"I never want to end up that way."
It seems such a definitive statement. So simple. No one wants to imagine themselves with dementia, unable to manage the basic needs of survival: shelter, nutrition, sanitation, etc.
Wish as we may, according to the Canadian Institute for Health Information, 1 in 4 people in this country age 85 and older will be diagnosed with dementia. How many of those insisted they did not want to end up that way?
Mental acuity and physical well-being are, for most of a healthy person's life, like pieces of jewelry, a shimmering anklet. As an individual's autonomy is gradually lost, that anklet can become heavier and thicker until it transforms into a weight and shackle. Not only does this burden the bearer, it also shifts responsibility to that person's next of kin, generally their children. How does that child navigate this forest of dependence with a parent who, "Never wanted to end up that way"?
Is there a sweet spot?
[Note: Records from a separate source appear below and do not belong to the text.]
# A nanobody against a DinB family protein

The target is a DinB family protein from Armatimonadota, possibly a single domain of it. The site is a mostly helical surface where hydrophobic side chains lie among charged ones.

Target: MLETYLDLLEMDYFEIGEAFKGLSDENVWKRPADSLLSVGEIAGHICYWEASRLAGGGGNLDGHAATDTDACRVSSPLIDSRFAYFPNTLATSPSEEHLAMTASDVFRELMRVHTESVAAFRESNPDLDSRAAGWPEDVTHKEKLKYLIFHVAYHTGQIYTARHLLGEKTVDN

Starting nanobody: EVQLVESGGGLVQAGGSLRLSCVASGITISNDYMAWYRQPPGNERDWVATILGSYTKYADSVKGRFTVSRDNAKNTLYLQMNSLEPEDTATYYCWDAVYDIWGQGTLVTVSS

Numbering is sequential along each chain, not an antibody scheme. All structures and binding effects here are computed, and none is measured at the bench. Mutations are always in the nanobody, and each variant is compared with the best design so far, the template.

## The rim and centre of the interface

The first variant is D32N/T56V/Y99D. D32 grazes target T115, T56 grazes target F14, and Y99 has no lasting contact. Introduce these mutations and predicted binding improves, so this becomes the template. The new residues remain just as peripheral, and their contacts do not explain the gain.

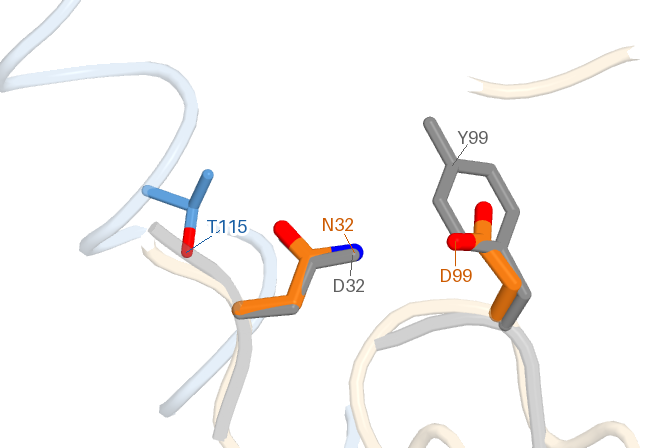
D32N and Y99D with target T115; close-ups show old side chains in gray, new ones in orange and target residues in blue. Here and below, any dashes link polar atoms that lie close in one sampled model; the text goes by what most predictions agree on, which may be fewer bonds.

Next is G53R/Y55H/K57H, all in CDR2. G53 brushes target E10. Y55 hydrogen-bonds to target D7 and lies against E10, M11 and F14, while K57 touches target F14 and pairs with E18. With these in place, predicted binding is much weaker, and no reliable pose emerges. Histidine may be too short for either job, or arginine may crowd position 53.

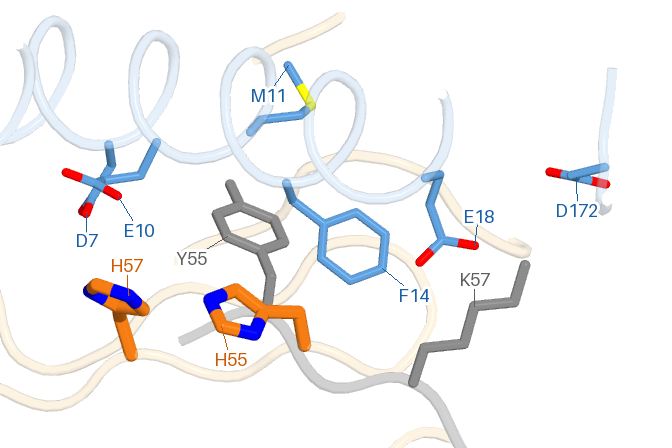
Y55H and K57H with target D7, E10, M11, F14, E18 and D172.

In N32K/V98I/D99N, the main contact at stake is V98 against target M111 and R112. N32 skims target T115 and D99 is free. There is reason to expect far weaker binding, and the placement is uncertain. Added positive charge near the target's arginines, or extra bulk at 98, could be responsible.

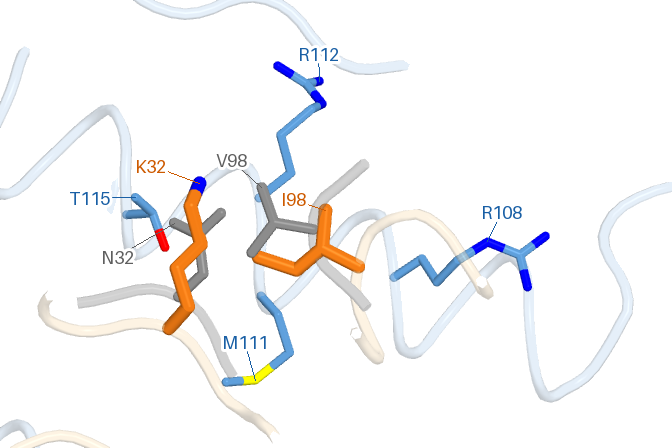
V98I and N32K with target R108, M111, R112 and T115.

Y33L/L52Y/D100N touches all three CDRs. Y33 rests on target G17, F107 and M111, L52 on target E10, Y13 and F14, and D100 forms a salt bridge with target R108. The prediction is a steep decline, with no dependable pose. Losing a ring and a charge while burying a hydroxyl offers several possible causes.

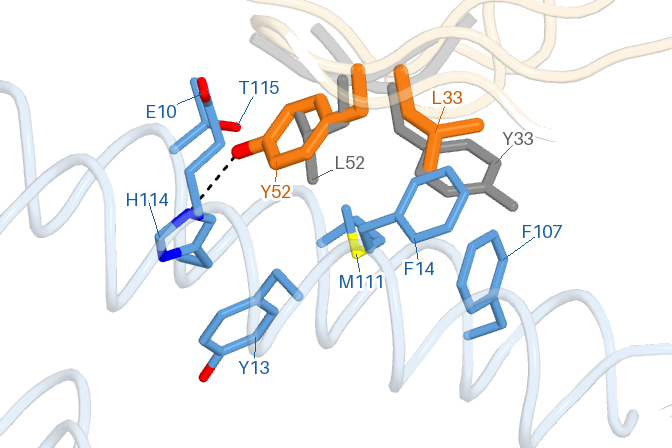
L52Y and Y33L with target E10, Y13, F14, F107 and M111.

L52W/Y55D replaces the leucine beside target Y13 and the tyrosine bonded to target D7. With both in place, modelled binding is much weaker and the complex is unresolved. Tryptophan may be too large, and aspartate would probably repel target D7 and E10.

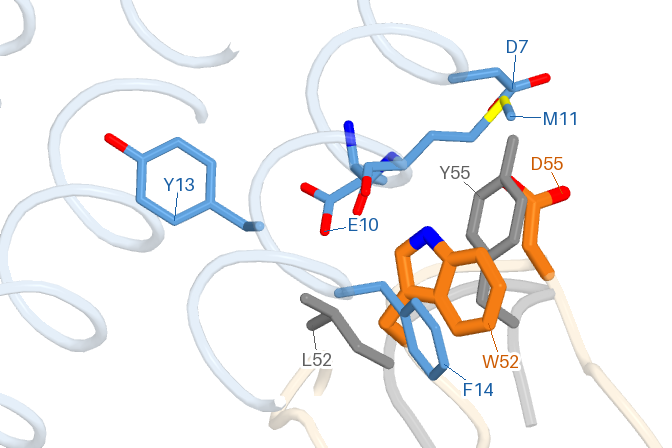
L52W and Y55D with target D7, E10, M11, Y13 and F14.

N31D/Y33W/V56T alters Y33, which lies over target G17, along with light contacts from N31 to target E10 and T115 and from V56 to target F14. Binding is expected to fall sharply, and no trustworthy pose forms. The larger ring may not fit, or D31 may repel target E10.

Is there a point in time when a parent and child can together clarify their roles and their wishes, and understand when and how to abdicate decisions that will impact an elderly person's life and death?
If there is a perfect moment, it is while both parties are patient and lucid. It can also never come too early.
Shelley Snow, PhD is a licensed psychotherapist in private practice in Montreal, Canada, who spent years working in hospitals with dedicated units for older patients, assisted living, and long-term care facilities. "Sit in a relaxed moment with the person,” she says. “Say, 'do you have any thoughts about, or have you ever considered, how you want to spend the next period of your life moving forward?'"
She emphasizes that calm, open-ended questions are less threatening. She says patience is paramount. "Sometimes it's a process over long periods of time."
Unfortunately, this conversation is often delayed—perhaps because of denial of its necessity or a fractious parent-child relationship—until an autonomous living environment becomes untenable, adding stress to an already delicate situation. "When people are at risk of dementia, and they start having difficulties with memory," Snow says, "that's probably when it is most fragile." It is also when it can be most frustrating. This is the moment when the parent a child has known their whole life starts to disappear, and is replaced by this new person, this fragile stranger.
The child also assumes the role of protector, which often means being the person who strips away a parent’s foundation of individuality and freedom. A common example is when a parent is no longer competent to drive.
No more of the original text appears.